The objective included a regulated reduction in the ventilator IMV (intermediate mandatory ventilation) rate in regular time intervals. Patients were monitored every 15 minutes. The RT, however, worked within the shadows of the attending nurses, who stood by at all times for guidance with a set of physician-endorsed weaning guidelines in tow, says Williamson.
The nurses didn’t directly supervise each ventilator resetting. For example, the RTs didn’t necessarily check with the nurses each time they decreased the CVP (central venous pressure) wedge reading from 18 mm of mercury to 10, or reduced the patient’s oxygenation level from 100% to 92% of FiO2.
But nurses were aware these adjustments were being made, Williamson notes. "There was a certain amount of cross-over between the nurses and the RTs, but they never confused their proper roles," Williamson recalls. (Chart on p. 51 highlights process steps in time on ventilator reduction.)
Without the direct involvement of the RTs and an integrated, multidisciplinary team approach to ventilator weaning, the unit could not have achieved the resulting numbers or established a standardized procedure for those particular patients, Williamson concludes.
Fisher of Fairfax Hospital offers a caveat about using internally collected or imported data as a basis for launching into process improvements. Managers who are cautious about an over-reliance on the quality of data taken from any source would be erring on the safe side, Fisher says.
Evaluate a broad set of factors, she advises. Avoid looking solely at patient outcomes, including mortality figures, whether they are internally generated or taken from outside benchmarks. Don’t rely on the face value of a single set or a limited group of parameters such as morbidity or time-to-medication.
Changing conditions can distort reality
Time intervals and circumstances can greatly alter conditions from one scenario to another, which can end up distorting reality and hurting your process improvements, Fisher says. This is especially true when establishing protocols across a multihospital system.
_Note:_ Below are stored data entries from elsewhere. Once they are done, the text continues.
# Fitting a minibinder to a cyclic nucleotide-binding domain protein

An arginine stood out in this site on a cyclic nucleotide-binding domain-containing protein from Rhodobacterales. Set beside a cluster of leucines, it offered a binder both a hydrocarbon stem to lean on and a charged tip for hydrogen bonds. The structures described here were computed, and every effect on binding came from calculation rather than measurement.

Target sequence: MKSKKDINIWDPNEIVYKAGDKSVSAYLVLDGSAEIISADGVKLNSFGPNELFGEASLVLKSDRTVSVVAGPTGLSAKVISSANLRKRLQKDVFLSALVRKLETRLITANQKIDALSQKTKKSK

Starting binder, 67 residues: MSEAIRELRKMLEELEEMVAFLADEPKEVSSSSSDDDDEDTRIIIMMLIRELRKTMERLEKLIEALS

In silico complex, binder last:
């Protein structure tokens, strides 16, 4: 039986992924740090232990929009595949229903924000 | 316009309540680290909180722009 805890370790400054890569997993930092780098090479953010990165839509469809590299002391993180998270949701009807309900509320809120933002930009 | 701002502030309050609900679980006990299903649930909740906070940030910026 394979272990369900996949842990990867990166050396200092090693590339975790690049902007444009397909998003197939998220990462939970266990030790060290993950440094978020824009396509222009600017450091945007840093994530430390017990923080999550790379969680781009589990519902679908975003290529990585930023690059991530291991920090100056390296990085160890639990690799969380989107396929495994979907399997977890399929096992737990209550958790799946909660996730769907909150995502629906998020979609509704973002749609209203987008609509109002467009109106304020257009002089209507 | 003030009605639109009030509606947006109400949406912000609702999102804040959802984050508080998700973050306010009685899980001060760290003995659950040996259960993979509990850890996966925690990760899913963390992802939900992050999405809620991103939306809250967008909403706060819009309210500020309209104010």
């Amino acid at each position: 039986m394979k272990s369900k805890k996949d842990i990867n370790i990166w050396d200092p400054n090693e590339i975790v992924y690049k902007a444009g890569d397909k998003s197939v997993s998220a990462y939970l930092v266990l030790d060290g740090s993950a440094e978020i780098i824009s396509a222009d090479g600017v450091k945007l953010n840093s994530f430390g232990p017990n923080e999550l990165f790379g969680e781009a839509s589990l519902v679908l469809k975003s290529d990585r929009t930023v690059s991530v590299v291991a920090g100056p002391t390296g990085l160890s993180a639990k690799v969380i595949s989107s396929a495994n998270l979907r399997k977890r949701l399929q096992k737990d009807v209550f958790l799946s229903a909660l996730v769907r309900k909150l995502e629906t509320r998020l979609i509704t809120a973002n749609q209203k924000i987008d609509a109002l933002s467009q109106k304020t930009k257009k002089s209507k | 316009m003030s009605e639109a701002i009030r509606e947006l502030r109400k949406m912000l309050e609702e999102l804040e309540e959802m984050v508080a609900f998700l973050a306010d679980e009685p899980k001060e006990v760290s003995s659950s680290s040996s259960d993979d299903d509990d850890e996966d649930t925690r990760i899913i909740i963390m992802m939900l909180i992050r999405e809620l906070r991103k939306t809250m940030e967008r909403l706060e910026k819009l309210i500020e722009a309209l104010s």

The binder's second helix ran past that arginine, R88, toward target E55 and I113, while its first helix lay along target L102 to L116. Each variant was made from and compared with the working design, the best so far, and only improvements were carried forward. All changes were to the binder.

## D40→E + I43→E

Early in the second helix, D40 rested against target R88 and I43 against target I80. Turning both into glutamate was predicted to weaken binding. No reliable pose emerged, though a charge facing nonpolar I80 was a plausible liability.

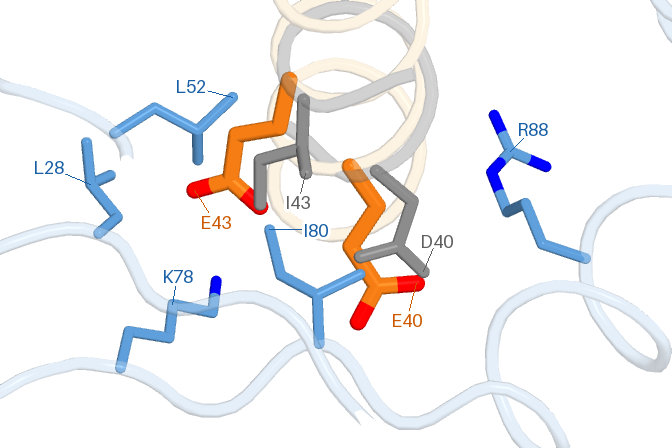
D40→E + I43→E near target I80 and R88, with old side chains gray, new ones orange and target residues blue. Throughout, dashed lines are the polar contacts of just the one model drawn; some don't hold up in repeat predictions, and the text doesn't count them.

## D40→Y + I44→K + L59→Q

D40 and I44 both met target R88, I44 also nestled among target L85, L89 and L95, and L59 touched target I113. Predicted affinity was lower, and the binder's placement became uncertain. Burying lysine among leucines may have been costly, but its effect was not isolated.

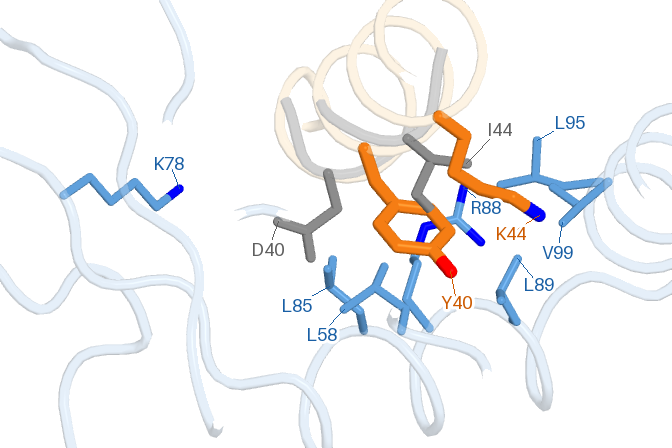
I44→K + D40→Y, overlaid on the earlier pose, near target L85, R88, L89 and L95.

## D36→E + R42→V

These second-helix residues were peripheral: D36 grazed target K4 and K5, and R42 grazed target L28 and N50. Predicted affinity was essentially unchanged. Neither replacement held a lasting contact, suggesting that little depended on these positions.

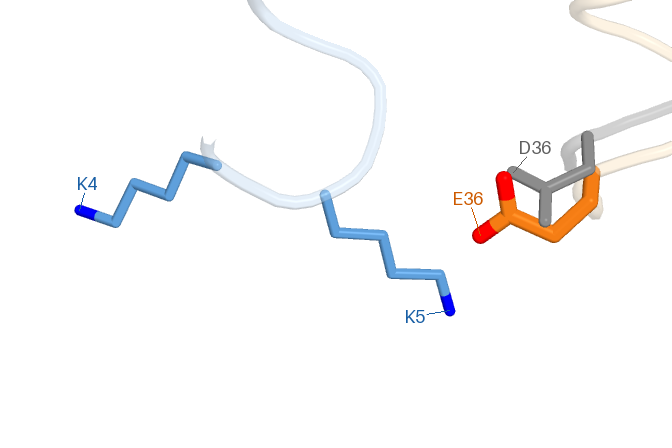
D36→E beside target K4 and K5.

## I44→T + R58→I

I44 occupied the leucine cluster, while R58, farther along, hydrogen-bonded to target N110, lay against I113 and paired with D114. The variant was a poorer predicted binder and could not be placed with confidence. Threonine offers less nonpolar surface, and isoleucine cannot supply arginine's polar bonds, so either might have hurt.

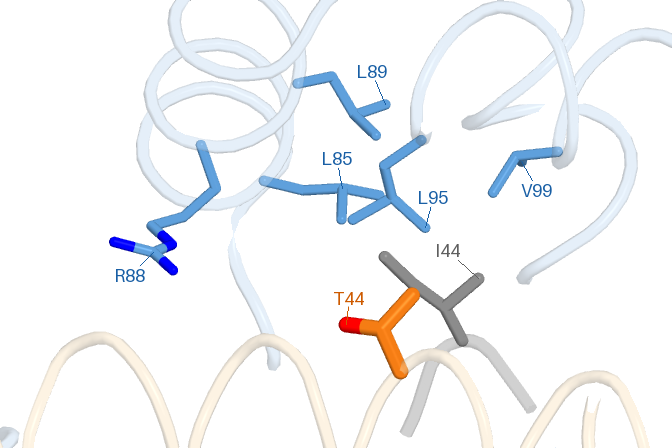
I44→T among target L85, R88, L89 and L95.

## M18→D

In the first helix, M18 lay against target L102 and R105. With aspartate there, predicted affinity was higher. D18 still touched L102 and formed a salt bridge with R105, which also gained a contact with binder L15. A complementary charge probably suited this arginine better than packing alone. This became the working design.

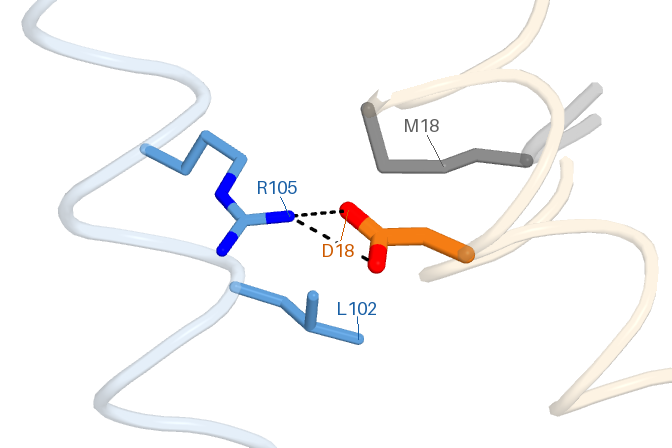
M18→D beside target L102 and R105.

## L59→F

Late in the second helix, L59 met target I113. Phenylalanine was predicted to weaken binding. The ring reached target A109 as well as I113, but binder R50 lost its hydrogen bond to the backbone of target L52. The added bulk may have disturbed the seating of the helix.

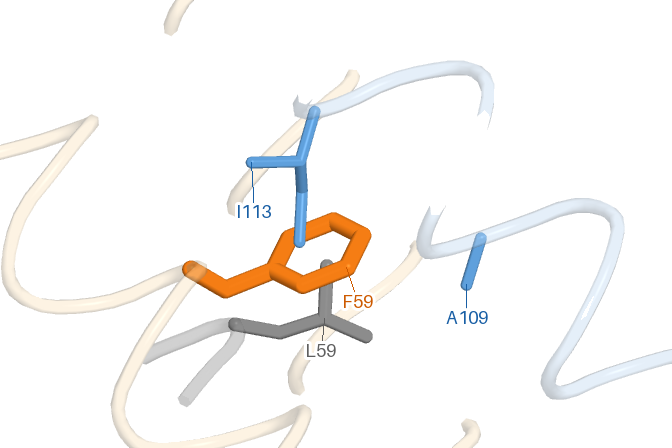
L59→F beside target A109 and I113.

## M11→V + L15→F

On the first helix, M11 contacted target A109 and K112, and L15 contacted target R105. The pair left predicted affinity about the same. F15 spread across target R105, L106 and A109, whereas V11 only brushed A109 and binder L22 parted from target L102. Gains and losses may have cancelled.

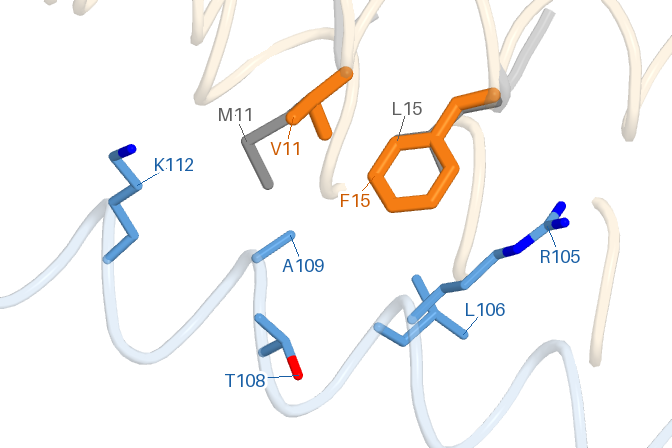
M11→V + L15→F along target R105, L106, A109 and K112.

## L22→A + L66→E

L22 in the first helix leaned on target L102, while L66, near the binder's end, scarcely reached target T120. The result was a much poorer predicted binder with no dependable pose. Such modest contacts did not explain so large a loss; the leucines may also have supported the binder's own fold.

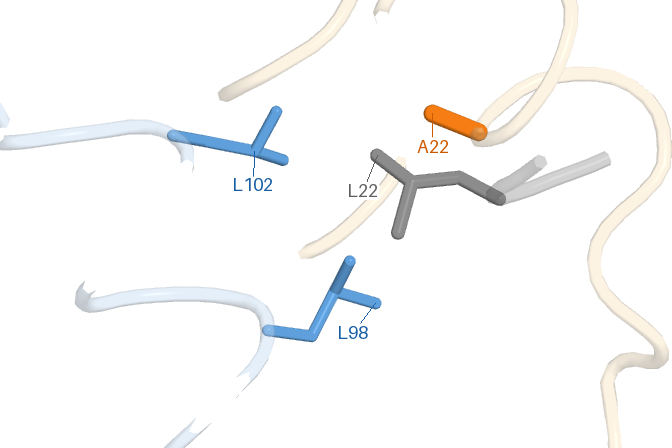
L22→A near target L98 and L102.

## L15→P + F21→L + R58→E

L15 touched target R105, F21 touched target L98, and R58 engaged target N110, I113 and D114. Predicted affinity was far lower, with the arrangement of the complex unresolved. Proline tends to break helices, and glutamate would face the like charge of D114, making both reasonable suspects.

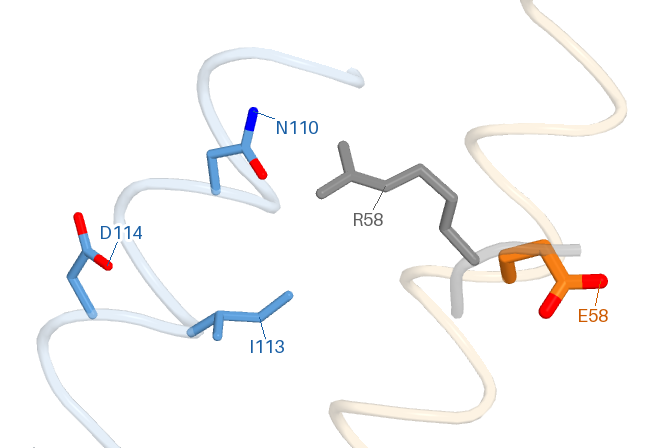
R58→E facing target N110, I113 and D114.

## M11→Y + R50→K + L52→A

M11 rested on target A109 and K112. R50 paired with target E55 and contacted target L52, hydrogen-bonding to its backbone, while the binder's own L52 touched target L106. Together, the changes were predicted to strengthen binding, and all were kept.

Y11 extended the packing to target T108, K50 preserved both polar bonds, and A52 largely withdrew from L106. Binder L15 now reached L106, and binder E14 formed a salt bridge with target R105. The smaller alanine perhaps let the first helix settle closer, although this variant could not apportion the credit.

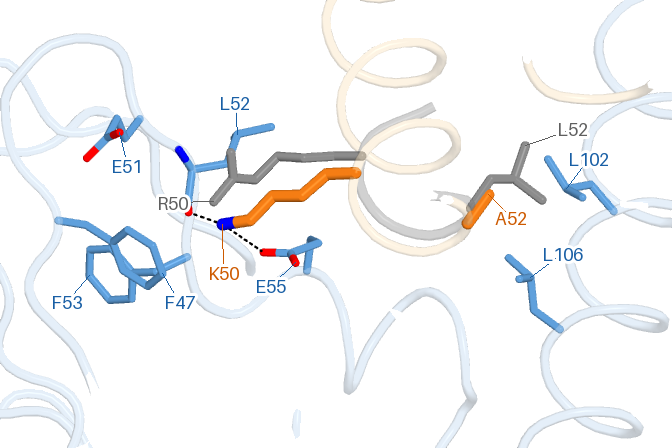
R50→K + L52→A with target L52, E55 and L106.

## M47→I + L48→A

Fisher recalls an effort at Inova Fairfax to decide whether beginning a standard regimen of aspirin on certain patients within 24 hours of ICU admission was a good idea. The clinical literature had shown that an aspirin regimen initiated on patients suffering from myocardial infarction within 24 hours of an ICU admission reduced mortality risk by 20%.
The clinical staff at Fairfax Hospital did not doubt that the literature was correct. But would it work for Fairfax and its three sister facilities well? Could the overworked nurses administer the aspirin to the MI patients within the prescribed time as a standardized procedure?
After collecting initial data, not on patient outcomes but on whether nurses at the four facilities were able to maintain the aspirin regimen over the course of three months, Fisher discovered that the data obtained from the study were faulty.
Each of the hospitals submitted different success rates. After reviewing the causes, nurses at the poorest-performing hospital of the four could have administered the aspirin by suppository but did not. The alternative would have improved their showing.
Yet, the data suggested that the hospital fared poorly. The nurses couldn’t administer the aspirin regimen consistently due to factors such as the patients’ conditions. The incident reveals the importance of evaluating an entire process rather than focusing solely on outcomes, Fisher explains.
1. Rainey TG, Kabcenell A, Berwick DM, et al. Reducing Costs and Improving Outcomes in Adult Intensive Care. Boston: Institute for Healthcare Improvement; 1998.